The same anti-dependency reflex named five British AI-hardware startups at RUSI, the Royal United Services Institute defence think tank , and pushed Oriole Networks' photonic interconnect into deployment through ARIA, the Advanced Research and Invention Agency . SOFAIR carries that logic into the research base, assuming the expensive infrastructure might not arrive. BOLD's robotics pillar is the longer bet, a pipeline for the embodied-AI spinouts Britain does not yet have.

Deep Analysis

In plain English

The Engineering and Physical Sciences Research Council ; EPSRC ; is the UK government body that funds academic research in engineering, mathematics, and physical sciences. On 23 June 2026 it announced two new AI research laboratories and doubled its total spending on this programme from £40m to £60m. The first lab, called SOFAIR, will be based at University College London. Its brief is to build AI systems that run on ordinary, widely available computer chips ; the sort any company or university can buy ; rather than the highly specialised and expensive chips that the most powerful AI systems currently require. The second lab, called BOLD, will be at the University of Oxford and will focus on new ways of teaching AI to learn, and on building AI that can control physical robots. The AI Minister, Kanishka Narayan, announced the launch on 23 June. The timing is notable because the government is simultaneously spending over £1bn on advanced AI chips and infrastructure through a separate programme. SOFAIR is, in effect, a research safety net: if that expensive infrastructure does not deliver, there will be a cheaper alternative being developed in parallel.

Deep Analysis
Root Causes

UK AI capability depends on a handful of US frontier-model providers and the chip ecosystem underpinning them. DSIT's £1.1bn AI Hardware Plan (the european-tech-sovereignty topic owns that analysis) attempts to reduce chip dependency, but both the plan and the model ecosystem remain US-controlled. EPSRC's commodity-hardware mandate is the cheapest available hedge: open-weight models on standard chips require no export licence, no hyperscaler relationship, and no frontier-chip supply chain.
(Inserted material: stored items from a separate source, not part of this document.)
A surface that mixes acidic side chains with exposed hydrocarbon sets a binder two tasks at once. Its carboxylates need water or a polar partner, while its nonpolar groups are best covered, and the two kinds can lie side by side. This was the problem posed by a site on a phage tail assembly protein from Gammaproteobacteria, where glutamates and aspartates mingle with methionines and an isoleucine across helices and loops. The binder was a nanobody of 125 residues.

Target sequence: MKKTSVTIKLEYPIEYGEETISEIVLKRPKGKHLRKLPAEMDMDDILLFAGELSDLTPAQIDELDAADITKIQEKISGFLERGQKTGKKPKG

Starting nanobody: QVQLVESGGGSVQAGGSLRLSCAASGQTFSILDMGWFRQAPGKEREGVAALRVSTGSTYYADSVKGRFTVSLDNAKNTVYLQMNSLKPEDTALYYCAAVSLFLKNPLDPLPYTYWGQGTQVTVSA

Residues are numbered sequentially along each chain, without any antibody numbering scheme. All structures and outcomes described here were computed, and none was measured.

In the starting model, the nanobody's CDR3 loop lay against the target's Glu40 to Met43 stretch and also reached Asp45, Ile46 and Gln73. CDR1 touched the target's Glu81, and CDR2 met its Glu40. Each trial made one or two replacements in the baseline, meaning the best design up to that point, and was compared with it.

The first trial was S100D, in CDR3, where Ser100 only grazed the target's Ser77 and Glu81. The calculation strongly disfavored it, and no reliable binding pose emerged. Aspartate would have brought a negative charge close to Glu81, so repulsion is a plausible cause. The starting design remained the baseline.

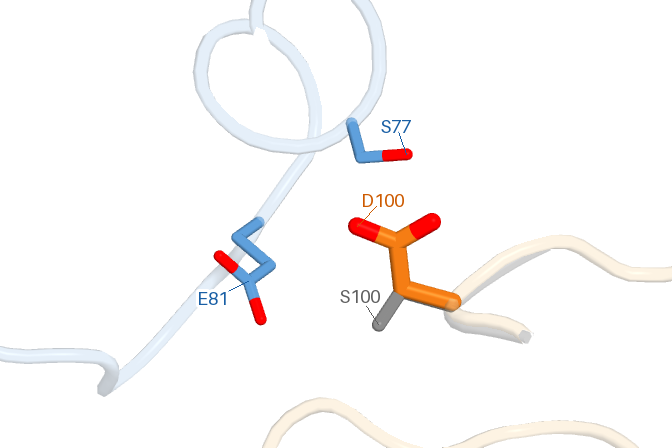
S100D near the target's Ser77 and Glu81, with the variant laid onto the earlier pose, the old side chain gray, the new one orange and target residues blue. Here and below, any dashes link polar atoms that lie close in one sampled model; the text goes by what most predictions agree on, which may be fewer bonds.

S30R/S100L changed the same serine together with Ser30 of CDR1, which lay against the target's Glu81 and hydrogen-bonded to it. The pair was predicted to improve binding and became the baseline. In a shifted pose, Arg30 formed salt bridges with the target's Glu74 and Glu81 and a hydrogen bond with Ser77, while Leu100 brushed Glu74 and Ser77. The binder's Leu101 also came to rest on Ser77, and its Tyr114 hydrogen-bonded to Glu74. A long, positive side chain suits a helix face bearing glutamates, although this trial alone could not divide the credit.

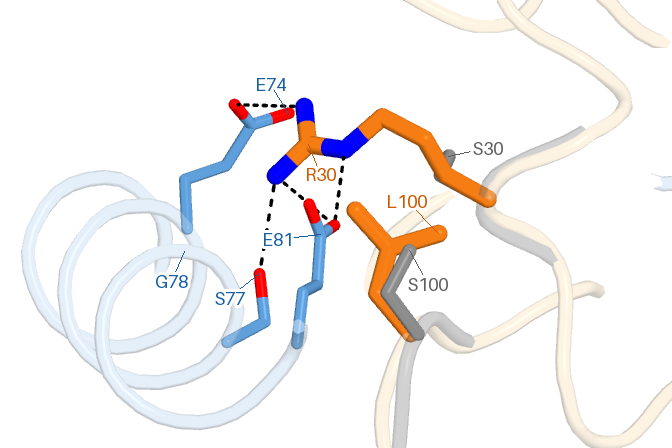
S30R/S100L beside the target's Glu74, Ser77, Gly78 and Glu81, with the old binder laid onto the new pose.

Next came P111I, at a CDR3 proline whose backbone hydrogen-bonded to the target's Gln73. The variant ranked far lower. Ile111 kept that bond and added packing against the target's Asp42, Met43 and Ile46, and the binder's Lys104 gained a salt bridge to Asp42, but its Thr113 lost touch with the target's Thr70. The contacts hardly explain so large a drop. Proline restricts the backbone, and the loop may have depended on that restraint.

BOLD's embodied-AI mandate addresses a separate structural absence. The UK's robotics industry has no equivalent of Boston Dynamics, Agility, or Figure AI at the commercial stage.

Oxford and Imperial produce internationally competitive robotics research but few commercial spinouts, partly because embodied-AI requires the integration of hardware, software and physical actuation ; a combination that demands more capital than a pure-software AI startup and more lab time than a hardware startup. EPSRC funding the foundational learning algorithms is the upstream step before any of that commercial infrastructure can form.

What could happen next?
  • Opportunity

    SOFAIR's open-source commodity-hardware mandate creates a public-domain alternative to frontier-model provider APIs for UK public sector and SME applications, reducing the cost of AI adoption in government and the NHS if the research produces deployable tools.

    Medium term · Reported
  • Risk

    The autumn 2026 review gate creates an eighteen-month horizon for both labs to demonstrate publishable output; labs that fail to produce early results face funding termination before doctoral programmes are complete, which may deter the most capable researchers from joining.

    Short term · Reported
  • Consequence

    BOLD's embodied-AI programme seeds a UK robotics spinout pipeline that currently does not exist; the first commercial spinouts are likely five to eight years from launch, placing them in the 2031–2034 window.

    Long term · Reported
  • Meaning

    EPSRC funding open-source commodity-hardware AI while DSIT funds frontier chips and large model providers means the UK government is simultaneously backing two mutually contradictory AI infrastructure strategies, with neither body acknowledging the other's hedge.